§ Records drawn from a dataset

*-*-*

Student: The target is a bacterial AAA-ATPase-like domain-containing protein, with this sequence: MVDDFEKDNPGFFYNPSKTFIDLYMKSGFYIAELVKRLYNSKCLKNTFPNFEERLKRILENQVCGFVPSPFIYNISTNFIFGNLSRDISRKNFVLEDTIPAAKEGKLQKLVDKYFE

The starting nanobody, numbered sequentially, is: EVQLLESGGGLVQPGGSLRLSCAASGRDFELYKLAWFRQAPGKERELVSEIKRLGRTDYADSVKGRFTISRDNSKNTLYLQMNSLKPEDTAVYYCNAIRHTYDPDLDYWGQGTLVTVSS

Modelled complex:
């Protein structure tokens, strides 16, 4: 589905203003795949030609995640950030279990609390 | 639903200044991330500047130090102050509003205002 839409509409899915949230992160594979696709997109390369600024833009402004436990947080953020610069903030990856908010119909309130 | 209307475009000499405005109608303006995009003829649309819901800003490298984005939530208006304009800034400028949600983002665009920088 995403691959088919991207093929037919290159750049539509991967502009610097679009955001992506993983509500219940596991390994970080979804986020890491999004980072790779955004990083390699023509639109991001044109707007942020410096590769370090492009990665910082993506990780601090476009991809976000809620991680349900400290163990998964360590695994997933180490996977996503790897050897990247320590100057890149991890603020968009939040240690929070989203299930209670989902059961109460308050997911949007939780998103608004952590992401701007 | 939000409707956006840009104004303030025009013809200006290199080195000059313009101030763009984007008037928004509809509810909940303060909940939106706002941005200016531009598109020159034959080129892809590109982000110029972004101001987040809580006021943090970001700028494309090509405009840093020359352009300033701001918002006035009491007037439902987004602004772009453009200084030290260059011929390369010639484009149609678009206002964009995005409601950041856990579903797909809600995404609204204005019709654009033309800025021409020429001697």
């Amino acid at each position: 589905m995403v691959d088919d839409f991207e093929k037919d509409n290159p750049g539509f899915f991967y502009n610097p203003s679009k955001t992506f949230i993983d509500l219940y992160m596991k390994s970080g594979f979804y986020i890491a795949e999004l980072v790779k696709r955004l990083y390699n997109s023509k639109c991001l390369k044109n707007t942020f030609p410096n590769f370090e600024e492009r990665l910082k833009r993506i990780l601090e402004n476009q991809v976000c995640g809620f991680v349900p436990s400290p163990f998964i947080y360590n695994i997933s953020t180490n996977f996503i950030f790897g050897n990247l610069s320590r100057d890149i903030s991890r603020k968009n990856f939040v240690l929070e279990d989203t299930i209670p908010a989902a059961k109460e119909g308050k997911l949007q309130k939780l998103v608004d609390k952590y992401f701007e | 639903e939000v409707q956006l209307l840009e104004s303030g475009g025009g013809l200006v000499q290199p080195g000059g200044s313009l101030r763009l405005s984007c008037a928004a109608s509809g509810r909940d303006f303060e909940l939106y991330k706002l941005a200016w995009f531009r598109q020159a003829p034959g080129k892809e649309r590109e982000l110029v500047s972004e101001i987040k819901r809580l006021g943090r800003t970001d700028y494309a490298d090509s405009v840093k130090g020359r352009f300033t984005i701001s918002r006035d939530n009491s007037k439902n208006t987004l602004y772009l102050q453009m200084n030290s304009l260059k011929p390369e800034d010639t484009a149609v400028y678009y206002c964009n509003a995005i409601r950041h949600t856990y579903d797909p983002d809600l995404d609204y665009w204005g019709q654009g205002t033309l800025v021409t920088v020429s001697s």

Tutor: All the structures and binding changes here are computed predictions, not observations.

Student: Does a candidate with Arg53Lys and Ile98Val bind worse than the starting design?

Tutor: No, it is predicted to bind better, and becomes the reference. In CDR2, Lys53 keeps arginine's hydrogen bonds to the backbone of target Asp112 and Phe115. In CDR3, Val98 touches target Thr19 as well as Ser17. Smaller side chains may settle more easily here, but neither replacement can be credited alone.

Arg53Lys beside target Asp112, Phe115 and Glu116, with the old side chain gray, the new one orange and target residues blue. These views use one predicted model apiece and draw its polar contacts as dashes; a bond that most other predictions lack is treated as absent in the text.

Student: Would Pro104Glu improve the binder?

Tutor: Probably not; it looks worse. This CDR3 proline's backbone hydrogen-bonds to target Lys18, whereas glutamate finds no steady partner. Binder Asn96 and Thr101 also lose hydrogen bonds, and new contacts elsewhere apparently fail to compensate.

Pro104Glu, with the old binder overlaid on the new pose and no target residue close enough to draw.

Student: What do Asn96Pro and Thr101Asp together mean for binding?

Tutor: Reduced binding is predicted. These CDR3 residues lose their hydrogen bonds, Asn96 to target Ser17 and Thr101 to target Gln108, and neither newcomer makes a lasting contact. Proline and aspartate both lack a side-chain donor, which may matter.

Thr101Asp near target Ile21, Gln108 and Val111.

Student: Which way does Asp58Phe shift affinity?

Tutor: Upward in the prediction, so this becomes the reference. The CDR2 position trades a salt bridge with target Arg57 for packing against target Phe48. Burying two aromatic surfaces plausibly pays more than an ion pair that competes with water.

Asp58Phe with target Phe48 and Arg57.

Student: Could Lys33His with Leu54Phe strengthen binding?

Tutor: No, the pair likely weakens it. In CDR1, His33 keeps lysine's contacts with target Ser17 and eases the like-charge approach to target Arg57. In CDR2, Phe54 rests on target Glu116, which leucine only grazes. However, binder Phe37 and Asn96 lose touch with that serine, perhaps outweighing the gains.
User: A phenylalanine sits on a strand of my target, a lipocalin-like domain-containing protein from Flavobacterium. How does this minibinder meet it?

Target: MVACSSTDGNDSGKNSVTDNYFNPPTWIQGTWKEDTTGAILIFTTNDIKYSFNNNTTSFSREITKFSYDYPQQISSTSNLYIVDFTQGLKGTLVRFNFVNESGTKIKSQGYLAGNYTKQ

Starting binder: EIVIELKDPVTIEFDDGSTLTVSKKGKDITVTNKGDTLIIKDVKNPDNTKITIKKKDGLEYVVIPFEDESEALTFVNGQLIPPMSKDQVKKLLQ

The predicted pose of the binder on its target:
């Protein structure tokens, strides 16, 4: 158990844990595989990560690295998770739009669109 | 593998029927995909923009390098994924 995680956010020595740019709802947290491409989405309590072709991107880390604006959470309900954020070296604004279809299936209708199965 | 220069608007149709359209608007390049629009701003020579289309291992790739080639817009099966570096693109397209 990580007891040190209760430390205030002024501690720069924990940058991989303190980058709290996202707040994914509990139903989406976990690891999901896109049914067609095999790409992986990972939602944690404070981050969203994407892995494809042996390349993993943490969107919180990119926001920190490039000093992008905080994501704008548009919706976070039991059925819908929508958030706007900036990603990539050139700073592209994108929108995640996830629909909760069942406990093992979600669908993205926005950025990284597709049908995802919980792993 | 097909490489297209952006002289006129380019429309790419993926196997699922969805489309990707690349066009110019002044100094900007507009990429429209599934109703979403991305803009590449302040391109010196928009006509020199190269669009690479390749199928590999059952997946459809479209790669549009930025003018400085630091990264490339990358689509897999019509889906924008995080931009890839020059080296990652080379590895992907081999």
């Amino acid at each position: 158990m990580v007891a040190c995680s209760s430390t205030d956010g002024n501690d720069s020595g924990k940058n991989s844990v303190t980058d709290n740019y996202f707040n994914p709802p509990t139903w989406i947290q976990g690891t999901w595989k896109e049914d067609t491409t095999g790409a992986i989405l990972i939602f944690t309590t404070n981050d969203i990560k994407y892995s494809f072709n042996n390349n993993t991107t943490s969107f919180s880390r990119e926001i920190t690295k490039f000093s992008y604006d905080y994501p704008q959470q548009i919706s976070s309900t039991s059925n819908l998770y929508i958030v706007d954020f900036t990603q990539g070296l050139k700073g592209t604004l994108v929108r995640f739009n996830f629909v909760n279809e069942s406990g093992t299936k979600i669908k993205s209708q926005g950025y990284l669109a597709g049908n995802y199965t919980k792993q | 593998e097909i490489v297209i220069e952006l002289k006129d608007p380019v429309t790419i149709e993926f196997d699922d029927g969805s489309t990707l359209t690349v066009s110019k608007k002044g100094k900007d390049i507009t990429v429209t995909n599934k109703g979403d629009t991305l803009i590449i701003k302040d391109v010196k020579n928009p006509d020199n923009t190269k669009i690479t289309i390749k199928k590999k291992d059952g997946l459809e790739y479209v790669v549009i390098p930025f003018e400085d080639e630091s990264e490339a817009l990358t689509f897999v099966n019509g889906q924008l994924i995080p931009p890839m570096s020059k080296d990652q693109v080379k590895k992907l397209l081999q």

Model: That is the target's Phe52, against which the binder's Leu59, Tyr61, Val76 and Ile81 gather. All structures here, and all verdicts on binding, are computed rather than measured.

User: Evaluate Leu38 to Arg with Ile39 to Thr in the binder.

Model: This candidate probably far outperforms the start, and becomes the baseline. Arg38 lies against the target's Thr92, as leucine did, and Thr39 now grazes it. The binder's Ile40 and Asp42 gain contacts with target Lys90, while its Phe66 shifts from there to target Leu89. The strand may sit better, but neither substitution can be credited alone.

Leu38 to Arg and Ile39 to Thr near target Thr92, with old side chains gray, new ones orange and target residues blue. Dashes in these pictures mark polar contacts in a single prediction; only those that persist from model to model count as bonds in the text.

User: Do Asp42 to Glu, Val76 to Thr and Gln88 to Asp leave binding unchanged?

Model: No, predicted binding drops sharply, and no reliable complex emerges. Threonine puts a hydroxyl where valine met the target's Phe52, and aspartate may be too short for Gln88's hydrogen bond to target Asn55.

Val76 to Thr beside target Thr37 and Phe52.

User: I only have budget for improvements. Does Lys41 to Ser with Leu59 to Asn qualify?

*-*-*

Please return every line of the records that contains the word "chains".

Tutor: No, it is predicted to bind better, and becomes the reference. In CDR2, Lys53 keeps arginine's hydrogen bonds to the backbone of target Asp112 and Phe115. In CDR3, Val98 touches target Thr19 as well as Ser17. Smaller side chains may settle more easily here, but neither replacement can be credited alone.
Leu38 to Arg and Ile39 to Thr near target Thr92, with old side chains gray, new ones orange and target residues blue. Dashes in these pictures mark polar contacts in a single prediction; only those that persist from model to model count as bonds in the text.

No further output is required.